Print all entries below exactly, without images.

====================

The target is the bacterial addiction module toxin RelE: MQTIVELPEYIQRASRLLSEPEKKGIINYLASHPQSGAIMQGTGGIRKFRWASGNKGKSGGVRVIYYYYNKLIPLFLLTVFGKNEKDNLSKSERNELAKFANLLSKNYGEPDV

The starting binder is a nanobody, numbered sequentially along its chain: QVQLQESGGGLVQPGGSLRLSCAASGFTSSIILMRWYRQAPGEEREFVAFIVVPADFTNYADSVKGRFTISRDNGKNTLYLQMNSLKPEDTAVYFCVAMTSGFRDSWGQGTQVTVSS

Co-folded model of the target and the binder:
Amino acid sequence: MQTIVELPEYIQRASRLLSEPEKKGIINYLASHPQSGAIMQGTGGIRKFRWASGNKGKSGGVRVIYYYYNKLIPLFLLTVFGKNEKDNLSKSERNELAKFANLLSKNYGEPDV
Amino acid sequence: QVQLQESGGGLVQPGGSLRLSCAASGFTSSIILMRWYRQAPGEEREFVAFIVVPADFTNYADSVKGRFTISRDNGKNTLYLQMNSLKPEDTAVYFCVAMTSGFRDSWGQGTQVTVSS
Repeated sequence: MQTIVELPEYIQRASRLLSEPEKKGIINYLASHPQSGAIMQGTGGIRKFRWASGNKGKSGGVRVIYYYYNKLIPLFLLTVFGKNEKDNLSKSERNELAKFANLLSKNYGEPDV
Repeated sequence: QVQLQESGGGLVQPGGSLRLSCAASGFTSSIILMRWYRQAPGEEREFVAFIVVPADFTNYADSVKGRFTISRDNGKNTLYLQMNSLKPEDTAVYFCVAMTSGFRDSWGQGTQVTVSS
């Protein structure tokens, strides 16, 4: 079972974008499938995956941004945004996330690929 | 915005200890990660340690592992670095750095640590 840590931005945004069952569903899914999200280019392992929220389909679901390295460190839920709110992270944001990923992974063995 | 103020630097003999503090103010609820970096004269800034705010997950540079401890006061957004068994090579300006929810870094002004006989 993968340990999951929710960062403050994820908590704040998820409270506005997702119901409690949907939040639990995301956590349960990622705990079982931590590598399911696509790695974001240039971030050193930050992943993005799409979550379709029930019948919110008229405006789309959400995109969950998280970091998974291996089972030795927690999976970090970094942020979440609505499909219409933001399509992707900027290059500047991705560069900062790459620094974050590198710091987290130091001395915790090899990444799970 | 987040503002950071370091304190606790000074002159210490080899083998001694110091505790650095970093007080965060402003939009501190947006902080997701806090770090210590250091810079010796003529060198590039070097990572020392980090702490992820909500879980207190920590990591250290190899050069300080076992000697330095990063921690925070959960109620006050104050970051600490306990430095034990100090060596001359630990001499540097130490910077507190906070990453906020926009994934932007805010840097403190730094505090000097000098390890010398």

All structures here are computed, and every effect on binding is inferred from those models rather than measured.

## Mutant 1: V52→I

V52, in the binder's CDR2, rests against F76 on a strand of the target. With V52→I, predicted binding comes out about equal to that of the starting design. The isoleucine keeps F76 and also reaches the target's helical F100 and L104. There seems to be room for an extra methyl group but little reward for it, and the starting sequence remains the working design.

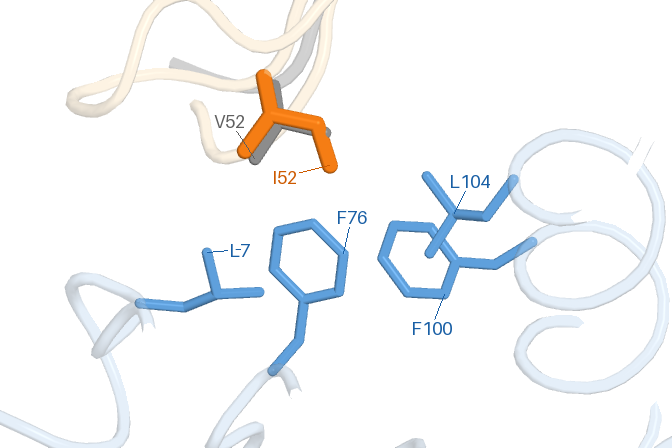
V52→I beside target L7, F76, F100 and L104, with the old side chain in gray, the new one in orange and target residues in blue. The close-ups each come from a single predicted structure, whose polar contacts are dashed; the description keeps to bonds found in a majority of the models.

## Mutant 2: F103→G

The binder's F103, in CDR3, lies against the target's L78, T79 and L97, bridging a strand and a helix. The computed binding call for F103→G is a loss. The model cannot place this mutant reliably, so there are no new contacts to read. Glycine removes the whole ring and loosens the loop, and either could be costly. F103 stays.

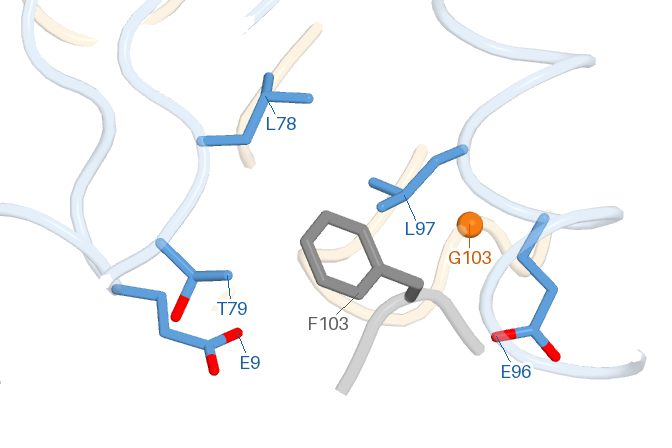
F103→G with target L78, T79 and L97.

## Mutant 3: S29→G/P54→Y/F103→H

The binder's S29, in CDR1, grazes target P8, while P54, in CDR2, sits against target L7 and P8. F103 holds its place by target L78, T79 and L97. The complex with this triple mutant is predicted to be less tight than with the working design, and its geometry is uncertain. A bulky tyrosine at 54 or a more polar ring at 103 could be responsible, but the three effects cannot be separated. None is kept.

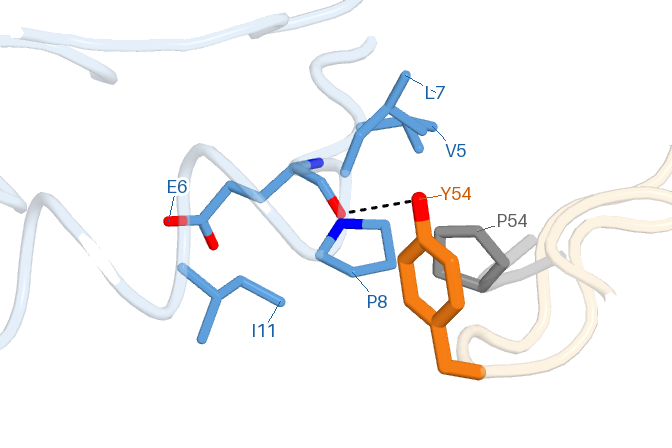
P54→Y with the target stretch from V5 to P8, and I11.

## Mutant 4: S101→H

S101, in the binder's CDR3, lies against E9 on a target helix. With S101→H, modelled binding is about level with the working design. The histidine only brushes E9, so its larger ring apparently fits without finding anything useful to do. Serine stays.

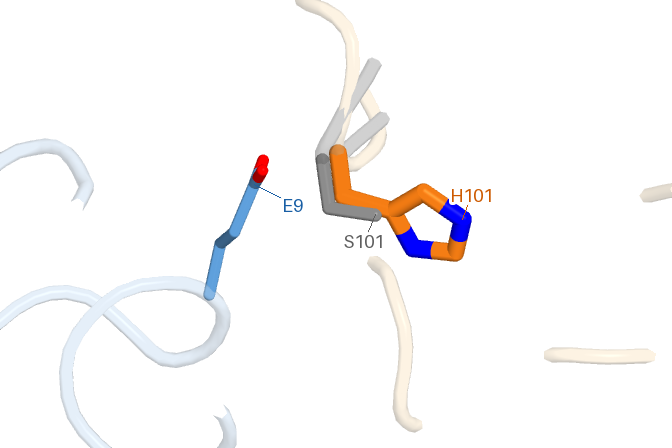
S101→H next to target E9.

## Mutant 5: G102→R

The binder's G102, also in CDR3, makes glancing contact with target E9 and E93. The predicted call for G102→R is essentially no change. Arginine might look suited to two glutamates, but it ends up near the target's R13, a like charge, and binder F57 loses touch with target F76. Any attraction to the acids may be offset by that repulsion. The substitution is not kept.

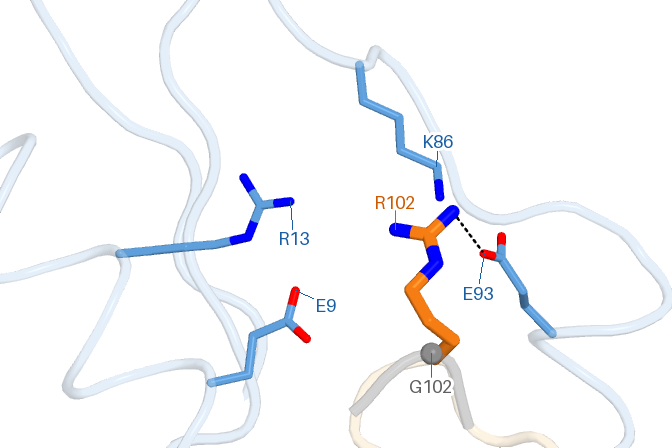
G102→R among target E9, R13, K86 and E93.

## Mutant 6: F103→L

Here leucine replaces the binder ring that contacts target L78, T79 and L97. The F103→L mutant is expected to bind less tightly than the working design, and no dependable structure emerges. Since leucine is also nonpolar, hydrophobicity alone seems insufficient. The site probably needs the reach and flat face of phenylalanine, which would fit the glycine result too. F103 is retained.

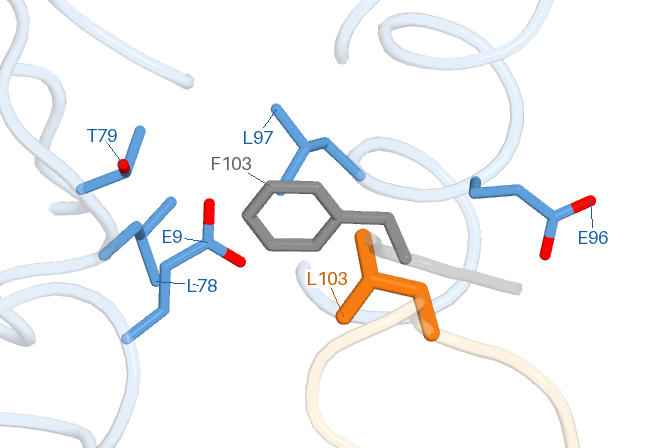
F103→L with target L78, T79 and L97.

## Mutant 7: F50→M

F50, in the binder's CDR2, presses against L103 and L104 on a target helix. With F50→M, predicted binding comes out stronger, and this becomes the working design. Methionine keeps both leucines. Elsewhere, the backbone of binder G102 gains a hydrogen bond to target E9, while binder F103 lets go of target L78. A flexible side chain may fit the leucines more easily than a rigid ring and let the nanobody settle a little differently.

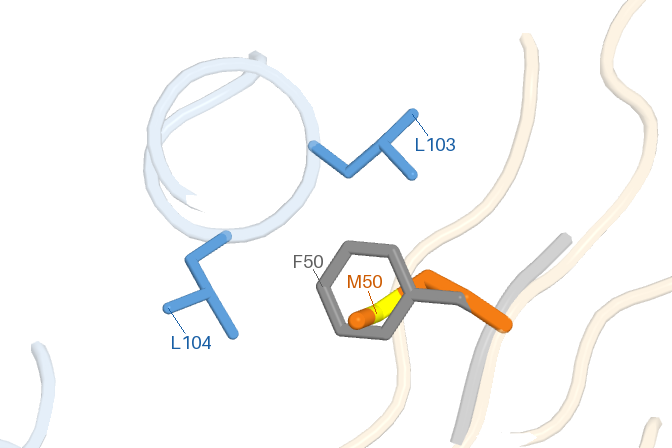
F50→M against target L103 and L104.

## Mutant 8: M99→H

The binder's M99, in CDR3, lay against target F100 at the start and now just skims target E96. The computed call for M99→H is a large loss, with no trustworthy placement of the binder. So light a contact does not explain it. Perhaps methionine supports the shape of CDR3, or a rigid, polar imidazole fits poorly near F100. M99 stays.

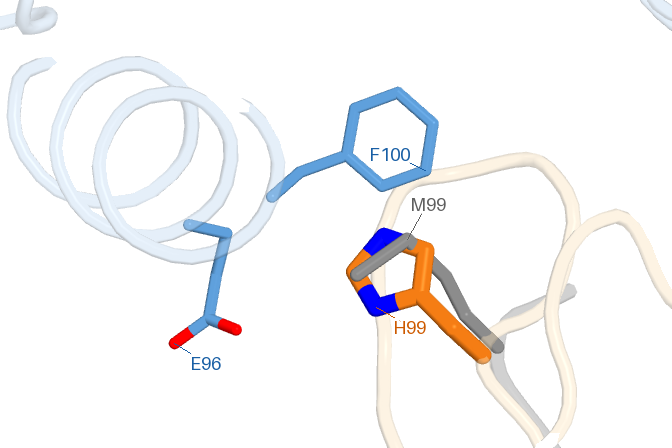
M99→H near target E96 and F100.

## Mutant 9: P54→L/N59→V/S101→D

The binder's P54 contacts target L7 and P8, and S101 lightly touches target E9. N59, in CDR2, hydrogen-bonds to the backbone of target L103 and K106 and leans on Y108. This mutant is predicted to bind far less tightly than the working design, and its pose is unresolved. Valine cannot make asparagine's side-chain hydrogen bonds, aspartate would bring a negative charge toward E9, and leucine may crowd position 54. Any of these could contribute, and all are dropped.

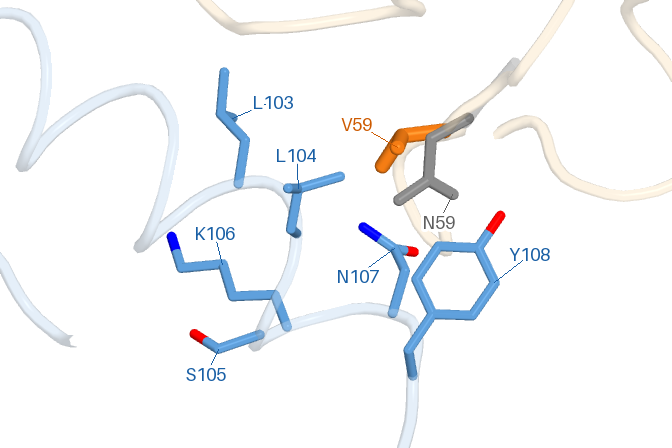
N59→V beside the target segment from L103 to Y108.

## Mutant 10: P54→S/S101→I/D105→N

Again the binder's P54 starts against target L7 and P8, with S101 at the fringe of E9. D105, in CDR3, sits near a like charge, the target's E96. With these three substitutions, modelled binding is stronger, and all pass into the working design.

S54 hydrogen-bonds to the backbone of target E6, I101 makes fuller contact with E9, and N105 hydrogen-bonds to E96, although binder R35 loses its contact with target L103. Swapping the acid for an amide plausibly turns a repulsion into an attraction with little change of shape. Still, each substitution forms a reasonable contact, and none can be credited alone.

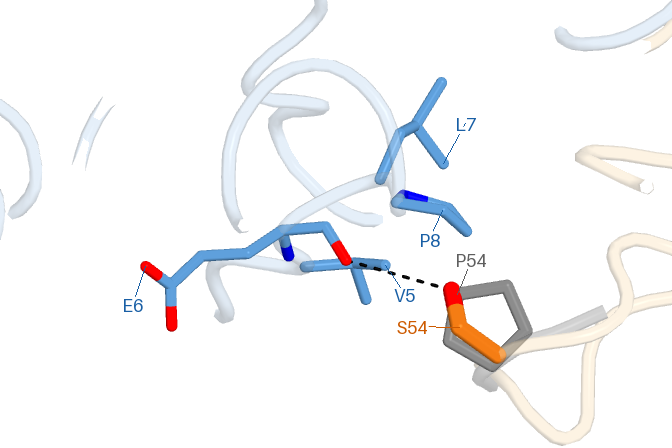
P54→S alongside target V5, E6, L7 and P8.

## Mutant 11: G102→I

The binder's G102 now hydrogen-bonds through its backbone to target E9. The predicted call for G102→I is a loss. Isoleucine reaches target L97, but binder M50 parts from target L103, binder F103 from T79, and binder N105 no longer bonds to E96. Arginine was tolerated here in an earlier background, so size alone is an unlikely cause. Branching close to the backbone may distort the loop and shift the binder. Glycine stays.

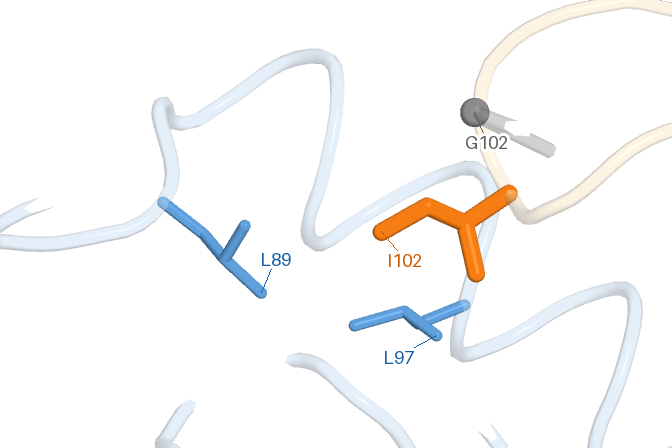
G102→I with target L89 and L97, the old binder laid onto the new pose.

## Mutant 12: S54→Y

====================

OUTPUT BELOW:
The target is the bacterial addiction module toxin RelE: MQTIVELPEYIQRASRLLSEPEKKGIINYLASHPQSGAIMQGTGGIRKFRWASGNKGKSGGVRVIYYYYNKLIPLFLLTVFGKNEKDNLSKSERNELAKFANLLSKNYGEPDV

The starting binder is a nanobody, numbered sequentially along its chain: QVQLQESGGGLVQPGGSLRLSCAASGFTSSIILMRWYRQAPGEEREFVAFIVVPADFTNYADSVKGRFTISRDNGKNTLYLQMNSLKPEDTAVYFCVAMTSGFRDSWGQGTQVTVSS

Co-folded model of the target and the binder:
Amino acid sequence: MQTIVELPEYIQRASRLLSEPEKKGIINYLASHPQSGAIMQGTGGIRKFRWASGNKGKSGGVRVIYYYYNKLIPLFLLTVFGKNEKDNLSKSERNELAKFANLLSKNYGEPDV
Amino acid sequence: QVQLQESGGGLVQPGGSLRLSCAASGFTSSIILMRWYRQAPGEEREFVAFIVVPADFTNYADSVKGRFTISRDNGKNTLYLQMNSLKPEDTAVYFCVAMTSGFRDSWGQGTQVTVSS
Repeated sequence: MQTIVELPEYIQRASRLLSEPEKKGIINYLASHPQSGAIMQGTGGIRKFRWASGNKGKSGGVRVIYYYYNKLIPLFLLTVFGKNEKDNLSKSERNELAKFANLLSKNYGEPDV
Repeated sequence: QVQLQESGGGLVQPGGSLRLSCAASGFTSSIILMRWYRQAPGEEREFVAFIVVPADFTNYADSVKGRFTISRDNGKNTLYLQMNSLKPEDTAVYFCVAMTSGFRDSWGQGTQVTVSS
């Protein structure tokens, strides 16, 4: 079972974008499938995956941004945004996330690929 | 915005200890990660340690592992670095750095640590 840590931005945004069952569903899914999200280019392992929220389909679901390295460190839920709110992270944001990923992974063995 | 103020630097003999503090103010609820970096004269800034705010997950540079401890006061957004068994090579300006929810870094002004006989 993968340990999951929710960062403050994820908590704040998820409270506005997702119901409690949907939040639990995301956590349960990622705990079982931590590598399911696509790695974001240039971030050193930050992943993005799409979550379709029930019948919110008229405006789309959400995109969950998280970091998974291996089972030795927690999976970090970094942020979440609505499909219409933001399509992707900027290059500047991705560069900062790459620094974050590198710091987290130091001395915790090899990444799970 | 987040503002950071370091304190606790000074002159210490080899083998001694110091505790650095970093007080965060402003939009501190947006902080997701806090770090210590250091810079010796003529060198590039070097990572020392980090702490992820909500879980207190920590990591250290190899050069300080076992000697330095990063921690925070959960109620006050104050970051600490306990430095034990100090060596001359630990001499540097130490910077507190906070990453906020926009994934932007805010840097403190730094505090000097000098390890010398």

All structures here are computed, and every effect on binding is inferred from those models rather than measured.

## Mutant 1: V52→I

V52, in the binder's CDR2, rests against F76 on a strand of the target. With V52→I, predicted binding comes out about equal to that of the starting design. The isoleucine keeps F76 and also reaches the target's helical F100 and L104. There seems to be room for an extra methyl group but little reward for it, and the starting sequence remains the working design.

V52→I beside target L7, F76, F100 and L104, with the old side chain in gray, the new one in orange and target residues in blue. The close-ups each come from a single predicted structure, whose polar contacts are dashed; the description keeps to bonds found in a majority of the models.

## Mutant 2: F103→G

The binder's F103, in CDR3, lies against the target's L78, T79 and L97, bridging a strand and a helix. The computed binding call for F103→G is a loss. The model cannot place this mutant reliably, so there are no new contacts to read. Glycine removes the whole ring and loosens the loop, and either could be costly. F103 stays.

F103→G with target L78, T79 and L97.

## Mutant 3: S29→G/P54→Y/F103→H

The binder's S29, in CDR1, grazes target P8, while P54, in CDR2, sits against target L7 and P8. F103 holds its place by target L78, T79 and L97. The complex with this triple mutant is predicted to be less tight than with the working design, and its geometry is uncertain. A bulky tyrosine at 54 or a more polar ring at 103 could be responsible, but the three effects cannot be separated. None is kept.

P54→Y with the target stretch from V5 to P8, and I11.

## Mutant 4: S101→H

S101, in the binder's CDR3, lies against E9 on a target helix. With S101→H, modelled binding is about level with the working design. The histidine only brushes E9, so its larger ring apparently fits without finding anything useful to do. Serine stays.

S101→H next to target E9.

## Mutant 5: G102→R

The binder's G102, also in CDR3, makes glancing contact with target E9 and E93. The predicted call for G102→R is essentially no change. Arginine might look suited to two glutamates, but it ends up near the target's R13, a like charge, and binder F57 loses touch with target F76. Any attraction to the acids may be offset by that repulsion. The substitution is not kept.

G102→R among target E9, R13, K86 and E93.

## Mutant 6: F103→L

Here leucine replaces the binder ring that contacts target L78, T79 and L97. The F103→L mutant is expected to bind less tightly than the working design, and no dependable structure emerges. Since leucine is also nonpolar, hydrophobicity alone seems insufficient. The site probably needs the reach and flat face of phenylalanine, which would fit the glycine result too. F103 is retained.

F103→L with target L78, T79 and L97.

## Mutant 7: F50→M

F50, in the binder's CDR2, presses against L103 and L104 on a target helix. With F50→M, predicted binding comes out stronger, and this becomes the working design. Methionine keeps both leucines. Elsewhere, the backbone of binder G102 gains a hydrogen bond to target E9, while binder F103 lets go of target L78. A flexible side chain may fit the leucines more easily than a rigid ring and let the nanobody settle a little differently.

F50→M against target L103 and L104.

## Mutant 8: M99→H

The binder's M99, in CDR3, lay against target F100 at the start and now just skims target E96. The computed call for M99→H is a large loss, with no trustworthy placement of the binder. So light a contact does not explain it. Perhaps methionine supports the shape of CDR3, or a rigid, polar imidazole fits poorly near F100. M99 stays.

M99→H near target E96 and F100.

## Mutant 9: P54→L/N59→V/S101→D

The binder's P54 contacts target L7 and P8, and S101 lightly touches target E9. N59, in CDR2, hydrogen-bonds to the backbone of target L103 and K106 and leans on Y108. This mutant is predicted to bind far less tightly than the working design, and its pose is unresolved. Valine cannot make asparagine's side-chain hydrogen bonds, aspartate would bring a negative charge toward E9, and leucine may crowd position 54. Any of these could contribute, and all are dropped.

N59→V beside the target segment from L103 to Y108.

## Mutant 10: P54→S/S101→I/D105→N

Again the binder's P54 starts against target L7 and P8, with S101 at the fringe of E9. D105, in CDR3, sits near a like charge, the target's E96. With these three substitutions, modelled binding is stronger, and all pass into the working design.

S54 hydrogen-bonds to the backbone of target E6, I101 makes fuller contact with E9, and N105 hydrogen-bonds to E96, although binder R35 loses its contact with target L103. Swapping the acid for an amide plausibly turns a repulsion into an attraction with little change of shape. Still, each substitution forms a reasonable contact, and none can be credited alone.

P54→S alongside target V5, E6, L7 and P8.

## Mutant 11: G102→I

The binder's G102 now hydrogen-bonds through its backbone to target E9. The predicted call for G102→I is a loss. Isoleucine reaches target L97, but binder M50 parts from target L103, binder F103 from T79, and binder N105 no longer bonds to E96. Arginine was tolerated here in an earlier background, so size alone is an unlikely cause. Branching close to the backbone may distort the loop and shift the binder. Glycine stays.

G102→I with target L89 and L97, the old binder laid onto the new pose.

## Mutant 12: S54→Y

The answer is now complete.